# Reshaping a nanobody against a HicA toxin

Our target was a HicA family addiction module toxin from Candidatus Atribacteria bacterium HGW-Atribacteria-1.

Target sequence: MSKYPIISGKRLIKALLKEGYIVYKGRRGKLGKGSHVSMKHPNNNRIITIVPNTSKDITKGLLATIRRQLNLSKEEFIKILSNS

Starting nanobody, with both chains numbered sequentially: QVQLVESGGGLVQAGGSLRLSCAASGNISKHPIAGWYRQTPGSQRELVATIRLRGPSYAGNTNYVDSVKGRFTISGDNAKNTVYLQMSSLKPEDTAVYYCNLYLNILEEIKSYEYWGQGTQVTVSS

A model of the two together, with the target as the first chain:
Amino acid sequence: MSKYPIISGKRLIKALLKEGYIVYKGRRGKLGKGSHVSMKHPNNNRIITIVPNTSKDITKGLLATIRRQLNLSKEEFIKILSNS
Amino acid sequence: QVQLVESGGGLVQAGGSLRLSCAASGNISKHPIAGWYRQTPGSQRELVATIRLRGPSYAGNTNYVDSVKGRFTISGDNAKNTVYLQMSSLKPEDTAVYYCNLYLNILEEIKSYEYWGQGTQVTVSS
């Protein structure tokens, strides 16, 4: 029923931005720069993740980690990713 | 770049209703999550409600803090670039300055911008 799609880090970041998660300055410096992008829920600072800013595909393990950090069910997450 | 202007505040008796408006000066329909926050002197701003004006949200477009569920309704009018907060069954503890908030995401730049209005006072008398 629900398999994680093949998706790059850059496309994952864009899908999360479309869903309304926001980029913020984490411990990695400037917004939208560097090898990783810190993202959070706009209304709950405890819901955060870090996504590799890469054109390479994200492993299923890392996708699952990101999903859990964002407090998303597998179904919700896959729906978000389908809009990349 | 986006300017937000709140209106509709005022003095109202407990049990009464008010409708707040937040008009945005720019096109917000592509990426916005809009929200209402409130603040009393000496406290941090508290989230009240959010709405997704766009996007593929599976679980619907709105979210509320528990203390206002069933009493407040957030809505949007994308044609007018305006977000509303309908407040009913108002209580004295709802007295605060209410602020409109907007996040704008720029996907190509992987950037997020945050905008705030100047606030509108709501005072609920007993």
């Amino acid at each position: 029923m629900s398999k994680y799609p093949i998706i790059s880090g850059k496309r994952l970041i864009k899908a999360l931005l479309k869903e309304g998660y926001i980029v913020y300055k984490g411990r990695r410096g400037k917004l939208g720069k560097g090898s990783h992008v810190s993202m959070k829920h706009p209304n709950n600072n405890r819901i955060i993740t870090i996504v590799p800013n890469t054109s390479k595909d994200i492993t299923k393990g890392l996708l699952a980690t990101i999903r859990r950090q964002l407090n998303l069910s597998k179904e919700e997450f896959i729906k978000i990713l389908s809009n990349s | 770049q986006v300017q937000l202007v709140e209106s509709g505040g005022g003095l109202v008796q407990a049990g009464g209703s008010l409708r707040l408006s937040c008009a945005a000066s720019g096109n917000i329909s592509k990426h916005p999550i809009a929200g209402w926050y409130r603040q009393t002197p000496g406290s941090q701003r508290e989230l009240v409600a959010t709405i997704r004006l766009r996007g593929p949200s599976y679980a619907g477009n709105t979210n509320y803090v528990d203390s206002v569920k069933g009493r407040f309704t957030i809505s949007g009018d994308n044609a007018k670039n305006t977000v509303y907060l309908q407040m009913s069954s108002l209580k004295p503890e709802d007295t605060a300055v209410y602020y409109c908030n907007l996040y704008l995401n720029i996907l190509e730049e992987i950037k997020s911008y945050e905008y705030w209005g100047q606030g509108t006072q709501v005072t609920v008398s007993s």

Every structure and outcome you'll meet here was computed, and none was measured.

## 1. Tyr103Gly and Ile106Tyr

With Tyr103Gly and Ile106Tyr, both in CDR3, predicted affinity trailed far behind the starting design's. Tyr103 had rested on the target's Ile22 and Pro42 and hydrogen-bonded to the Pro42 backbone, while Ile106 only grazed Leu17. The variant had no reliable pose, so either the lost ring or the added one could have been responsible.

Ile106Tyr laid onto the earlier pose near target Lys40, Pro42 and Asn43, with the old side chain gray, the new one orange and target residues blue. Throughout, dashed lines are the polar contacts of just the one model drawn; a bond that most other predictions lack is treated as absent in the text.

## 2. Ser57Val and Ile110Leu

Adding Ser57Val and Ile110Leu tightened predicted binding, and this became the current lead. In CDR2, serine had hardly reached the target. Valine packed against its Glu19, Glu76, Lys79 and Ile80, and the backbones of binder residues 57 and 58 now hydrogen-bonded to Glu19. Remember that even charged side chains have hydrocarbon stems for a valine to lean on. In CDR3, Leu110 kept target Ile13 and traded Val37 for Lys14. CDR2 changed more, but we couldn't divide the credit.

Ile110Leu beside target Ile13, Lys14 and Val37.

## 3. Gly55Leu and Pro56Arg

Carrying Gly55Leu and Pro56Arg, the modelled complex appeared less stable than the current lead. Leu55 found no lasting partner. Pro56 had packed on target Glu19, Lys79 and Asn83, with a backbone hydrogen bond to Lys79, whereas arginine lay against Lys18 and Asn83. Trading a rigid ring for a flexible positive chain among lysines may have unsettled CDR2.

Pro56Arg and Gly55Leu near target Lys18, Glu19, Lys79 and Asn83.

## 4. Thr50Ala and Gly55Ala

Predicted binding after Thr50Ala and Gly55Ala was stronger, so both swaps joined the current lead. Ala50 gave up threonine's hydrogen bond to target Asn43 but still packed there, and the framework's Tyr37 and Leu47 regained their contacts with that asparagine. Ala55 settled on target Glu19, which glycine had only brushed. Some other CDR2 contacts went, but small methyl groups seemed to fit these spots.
====================
Aim of the exercise ::
Print again the lines of the entries above that fall between the line holding "## 1. Tyr103Gly and Ile106Tyr" and the line holding "With Tyr103Gly and", inclusive, exactly as they stand.

Completed task ::
## 1. Tyr103Gly and Ile106Tyr

With Tyr103Gly and Ile106Tyr, both in CDR3, predicted affinity trailed far behind the starting design's. Tyr103 had rested on the target's Ile22 and Pro42 and hydrogen-bonded to the Pro42 backbone, while Ile106 only grazed Leu17. The variant had no reliable pose, so either the lost ring or the added one could have been responsible.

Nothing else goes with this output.